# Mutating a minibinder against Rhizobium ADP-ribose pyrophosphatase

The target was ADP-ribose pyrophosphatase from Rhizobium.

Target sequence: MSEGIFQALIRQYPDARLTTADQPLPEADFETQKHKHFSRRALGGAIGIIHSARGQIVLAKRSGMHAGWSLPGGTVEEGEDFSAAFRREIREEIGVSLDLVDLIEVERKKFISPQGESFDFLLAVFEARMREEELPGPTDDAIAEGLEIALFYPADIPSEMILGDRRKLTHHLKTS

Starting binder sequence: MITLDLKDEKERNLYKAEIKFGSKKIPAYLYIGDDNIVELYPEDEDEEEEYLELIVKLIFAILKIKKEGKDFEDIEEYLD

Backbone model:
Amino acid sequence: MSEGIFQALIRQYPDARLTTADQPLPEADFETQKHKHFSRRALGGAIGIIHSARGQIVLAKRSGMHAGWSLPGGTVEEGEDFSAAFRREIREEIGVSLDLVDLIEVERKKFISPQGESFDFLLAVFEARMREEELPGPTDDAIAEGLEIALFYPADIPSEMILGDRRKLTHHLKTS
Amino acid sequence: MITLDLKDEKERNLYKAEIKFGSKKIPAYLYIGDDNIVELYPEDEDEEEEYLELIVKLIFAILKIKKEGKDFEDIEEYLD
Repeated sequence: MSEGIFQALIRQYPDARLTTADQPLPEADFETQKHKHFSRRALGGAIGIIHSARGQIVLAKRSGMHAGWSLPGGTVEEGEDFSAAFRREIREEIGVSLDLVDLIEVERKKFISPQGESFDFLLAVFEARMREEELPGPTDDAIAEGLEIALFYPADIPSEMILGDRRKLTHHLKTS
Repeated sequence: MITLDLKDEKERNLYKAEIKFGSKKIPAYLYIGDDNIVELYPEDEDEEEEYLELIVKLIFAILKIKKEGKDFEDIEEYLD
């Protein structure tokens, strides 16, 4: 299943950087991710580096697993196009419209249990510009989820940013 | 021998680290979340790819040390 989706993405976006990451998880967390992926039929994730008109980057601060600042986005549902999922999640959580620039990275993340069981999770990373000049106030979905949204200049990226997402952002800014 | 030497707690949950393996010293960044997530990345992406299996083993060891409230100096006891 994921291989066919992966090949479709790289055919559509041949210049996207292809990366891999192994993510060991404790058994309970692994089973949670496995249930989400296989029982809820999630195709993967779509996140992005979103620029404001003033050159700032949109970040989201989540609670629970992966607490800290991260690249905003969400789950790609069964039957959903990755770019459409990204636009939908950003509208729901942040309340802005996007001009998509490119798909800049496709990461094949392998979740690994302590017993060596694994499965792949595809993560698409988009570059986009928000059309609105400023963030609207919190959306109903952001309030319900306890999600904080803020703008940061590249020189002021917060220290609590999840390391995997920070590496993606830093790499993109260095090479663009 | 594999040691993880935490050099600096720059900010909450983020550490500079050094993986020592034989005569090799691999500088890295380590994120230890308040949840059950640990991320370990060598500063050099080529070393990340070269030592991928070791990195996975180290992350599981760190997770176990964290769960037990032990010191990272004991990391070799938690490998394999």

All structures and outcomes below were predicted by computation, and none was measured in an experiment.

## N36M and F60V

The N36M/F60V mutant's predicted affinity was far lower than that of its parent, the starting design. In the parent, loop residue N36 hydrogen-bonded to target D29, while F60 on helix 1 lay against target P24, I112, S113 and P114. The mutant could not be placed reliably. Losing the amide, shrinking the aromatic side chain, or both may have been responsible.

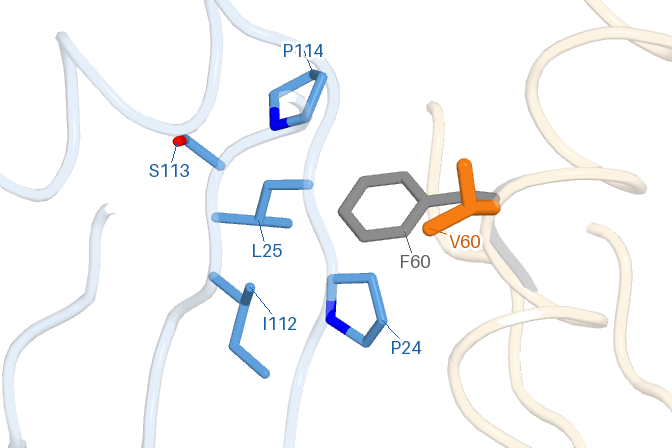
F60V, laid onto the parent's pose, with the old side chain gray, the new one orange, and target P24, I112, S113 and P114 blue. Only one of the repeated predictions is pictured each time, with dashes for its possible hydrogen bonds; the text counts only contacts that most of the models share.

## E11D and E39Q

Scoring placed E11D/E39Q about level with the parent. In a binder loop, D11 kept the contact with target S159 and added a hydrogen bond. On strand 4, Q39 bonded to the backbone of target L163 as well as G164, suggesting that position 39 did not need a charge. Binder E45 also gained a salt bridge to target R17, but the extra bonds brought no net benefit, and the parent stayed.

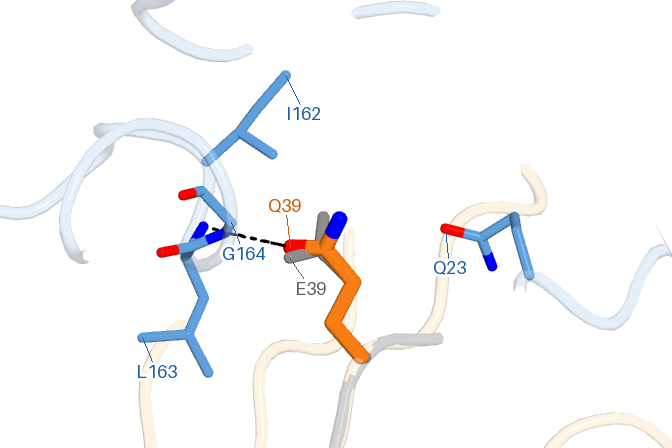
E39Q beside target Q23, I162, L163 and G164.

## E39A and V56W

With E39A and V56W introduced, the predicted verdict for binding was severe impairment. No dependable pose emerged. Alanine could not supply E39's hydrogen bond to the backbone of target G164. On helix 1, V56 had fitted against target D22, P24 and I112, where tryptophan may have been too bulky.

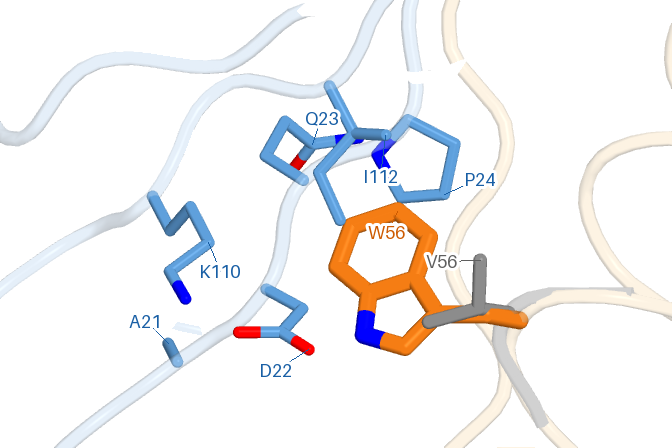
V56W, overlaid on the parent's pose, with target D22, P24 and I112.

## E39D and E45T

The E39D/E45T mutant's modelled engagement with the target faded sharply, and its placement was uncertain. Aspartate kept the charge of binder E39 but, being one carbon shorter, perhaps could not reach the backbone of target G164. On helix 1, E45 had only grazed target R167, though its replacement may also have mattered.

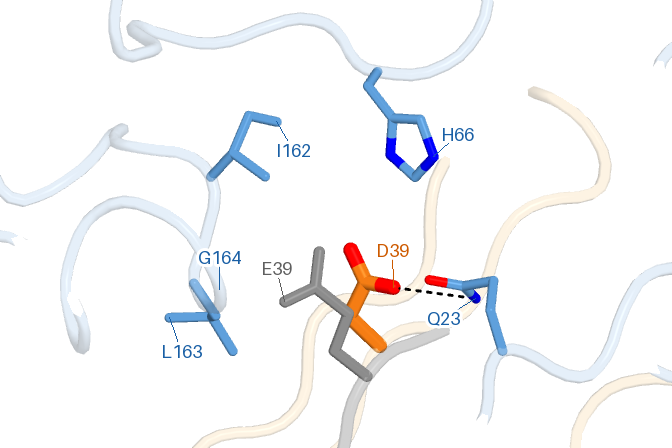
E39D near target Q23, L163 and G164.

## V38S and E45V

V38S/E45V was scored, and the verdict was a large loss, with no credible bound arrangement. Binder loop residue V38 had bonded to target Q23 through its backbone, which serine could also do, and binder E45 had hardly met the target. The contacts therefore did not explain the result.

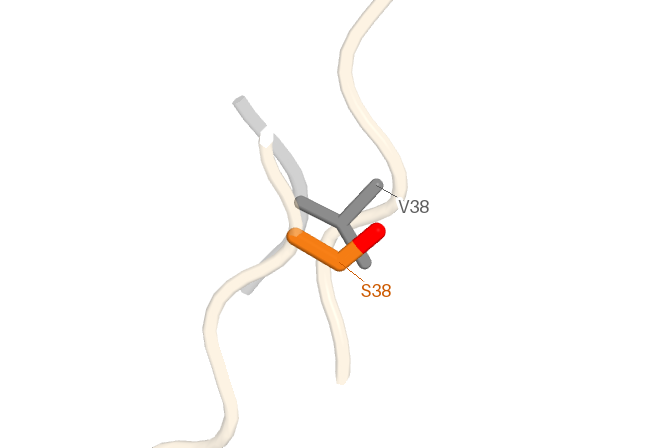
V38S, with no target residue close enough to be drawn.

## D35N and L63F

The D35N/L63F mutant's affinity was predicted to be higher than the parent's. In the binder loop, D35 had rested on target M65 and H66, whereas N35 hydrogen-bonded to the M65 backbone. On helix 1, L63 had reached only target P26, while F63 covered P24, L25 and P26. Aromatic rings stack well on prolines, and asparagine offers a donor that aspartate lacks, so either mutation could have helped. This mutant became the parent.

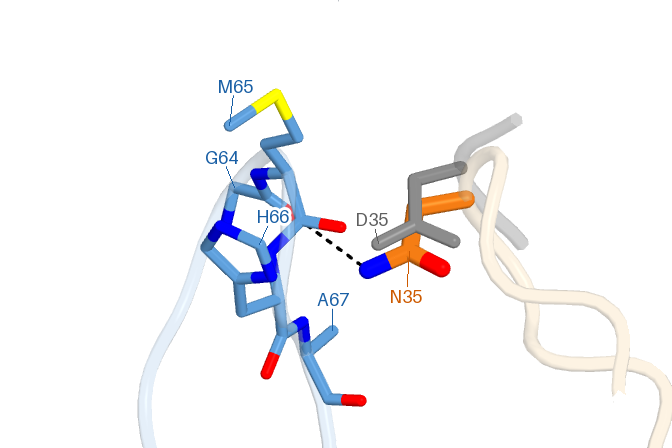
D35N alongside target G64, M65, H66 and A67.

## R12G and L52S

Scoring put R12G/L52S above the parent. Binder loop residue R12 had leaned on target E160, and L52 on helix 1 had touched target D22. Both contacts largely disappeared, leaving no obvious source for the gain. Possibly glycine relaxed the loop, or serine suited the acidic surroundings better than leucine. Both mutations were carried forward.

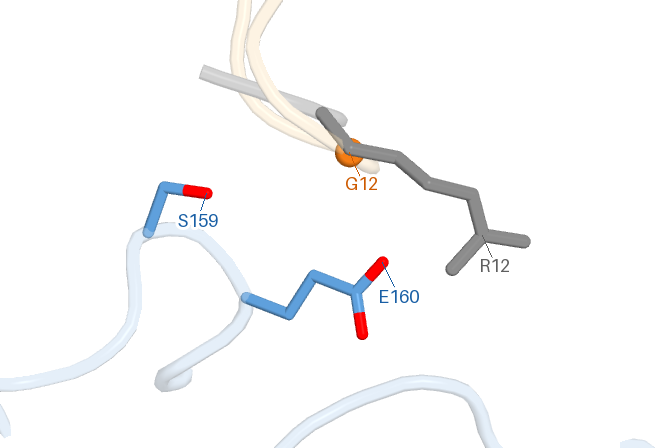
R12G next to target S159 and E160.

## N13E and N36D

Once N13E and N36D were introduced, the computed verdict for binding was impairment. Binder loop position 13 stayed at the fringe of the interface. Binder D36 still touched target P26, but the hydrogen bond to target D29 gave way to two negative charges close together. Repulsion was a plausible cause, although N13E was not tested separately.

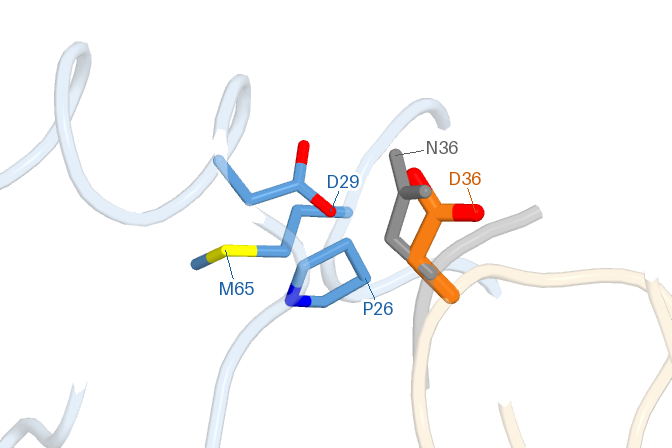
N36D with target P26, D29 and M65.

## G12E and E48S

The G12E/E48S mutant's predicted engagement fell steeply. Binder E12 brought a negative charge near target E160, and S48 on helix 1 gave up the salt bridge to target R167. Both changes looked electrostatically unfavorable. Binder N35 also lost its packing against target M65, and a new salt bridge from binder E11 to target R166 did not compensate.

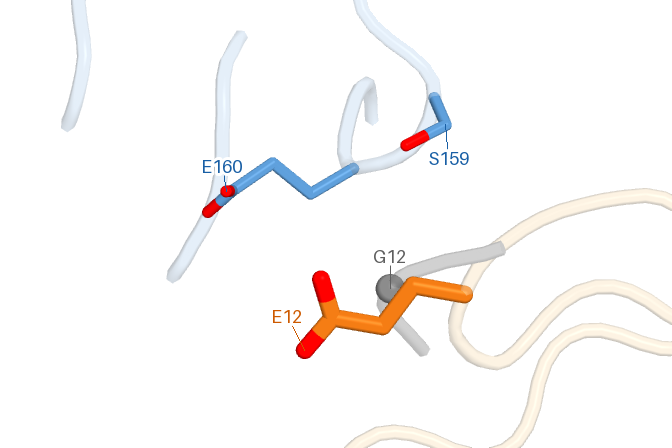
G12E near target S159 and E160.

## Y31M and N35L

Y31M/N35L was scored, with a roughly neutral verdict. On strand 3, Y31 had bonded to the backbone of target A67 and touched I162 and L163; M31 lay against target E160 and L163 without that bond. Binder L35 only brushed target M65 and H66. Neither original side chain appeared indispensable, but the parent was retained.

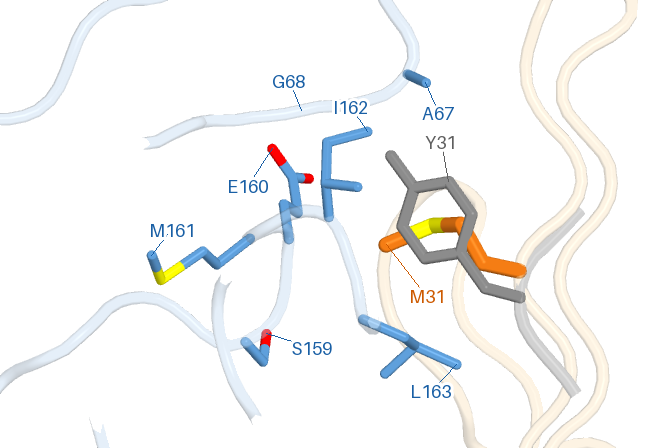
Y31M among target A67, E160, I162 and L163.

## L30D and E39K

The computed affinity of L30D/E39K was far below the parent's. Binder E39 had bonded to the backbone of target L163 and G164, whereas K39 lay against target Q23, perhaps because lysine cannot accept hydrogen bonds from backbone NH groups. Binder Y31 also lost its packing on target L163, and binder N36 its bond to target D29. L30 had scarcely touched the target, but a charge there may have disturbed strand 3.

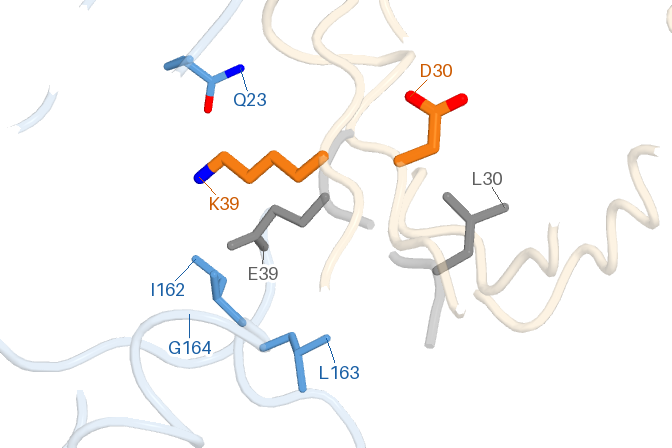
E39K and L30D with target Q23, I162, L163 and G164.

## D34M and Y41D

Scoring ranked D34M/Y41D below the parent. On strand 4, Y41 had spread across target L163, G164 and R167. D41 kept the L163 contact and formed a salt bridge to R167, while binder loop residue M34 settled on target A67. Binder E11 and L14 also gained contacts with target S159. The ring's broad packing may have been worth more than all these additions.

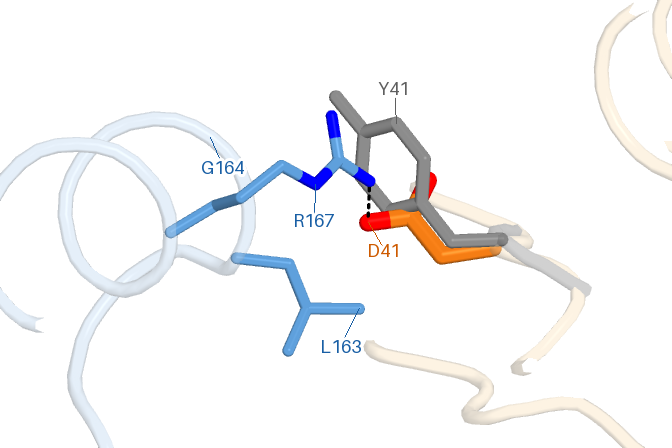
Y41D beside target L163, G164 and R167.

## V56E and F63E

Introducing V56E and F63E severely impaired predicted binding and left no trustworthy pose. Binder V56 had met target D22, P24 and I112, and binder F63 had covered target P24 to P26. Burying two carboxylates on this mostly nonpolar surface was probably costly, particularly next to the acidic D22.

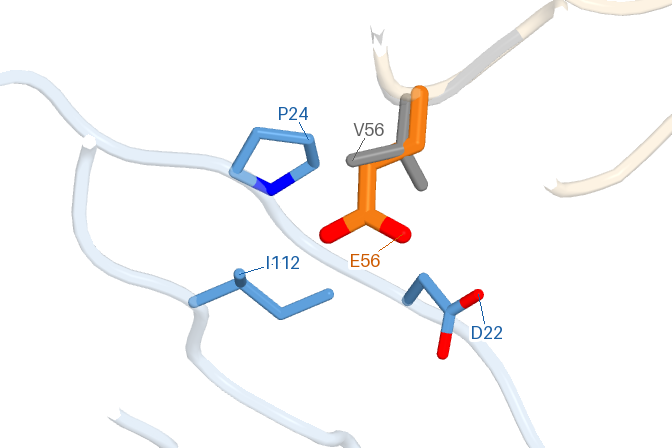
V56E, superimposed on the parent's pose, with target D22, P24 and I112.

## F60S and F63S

*-*-*

▸ Task to carry out
Above are some records; extract exactly the lines from the one containing "V56W, overlaid on" through the one containing "## R12G and L52S" and drop the pictures.

▸ Result below
V56W, overlaid on the parent's pose, with target D22, P24 and I112.

## E39D and E45T

The E39D/E45T mutant's modelled engagement with the target faded sharply, and its placement was uncertain. Aspartate kept the charge of binder E39 but, being one carbon shorter, perhaps could not reach the backbone of target G164. On helix 1, E45 had only grazed target R167, though its replacement may also have mattered.

E39D near target Q23, L163 and G164.

## V38S and E45V

V38S/E45V was scored, and the verdict was a large loss, with no credible bound arrangement. Binder loop residue V38 had bonded to target Q23 through its backbone, which serine could also do, and binder E45 had hardly met the target. The contacts therefore did not explain the result.

V38S, with no target residue close enough to be drawn.

## D35N and L63F

The D35N/L63F mutant's affinity was predicted to be higher than the parent's. In the binder loop, D35 had rested on target M65 and H66, whereas N35 hydrogen-bonded to the M65 backbone. On helix 1, L63 had reached only target P26, while F63 covered P24, L25 and P26. Aromatic rings stack well on prolines, and asparagine offers a donor that aspartate lacks, so either mutation could have helped. This mutant became the parent.

D35N alongside target G64, M65, H66 and A67.

## R12G and L52S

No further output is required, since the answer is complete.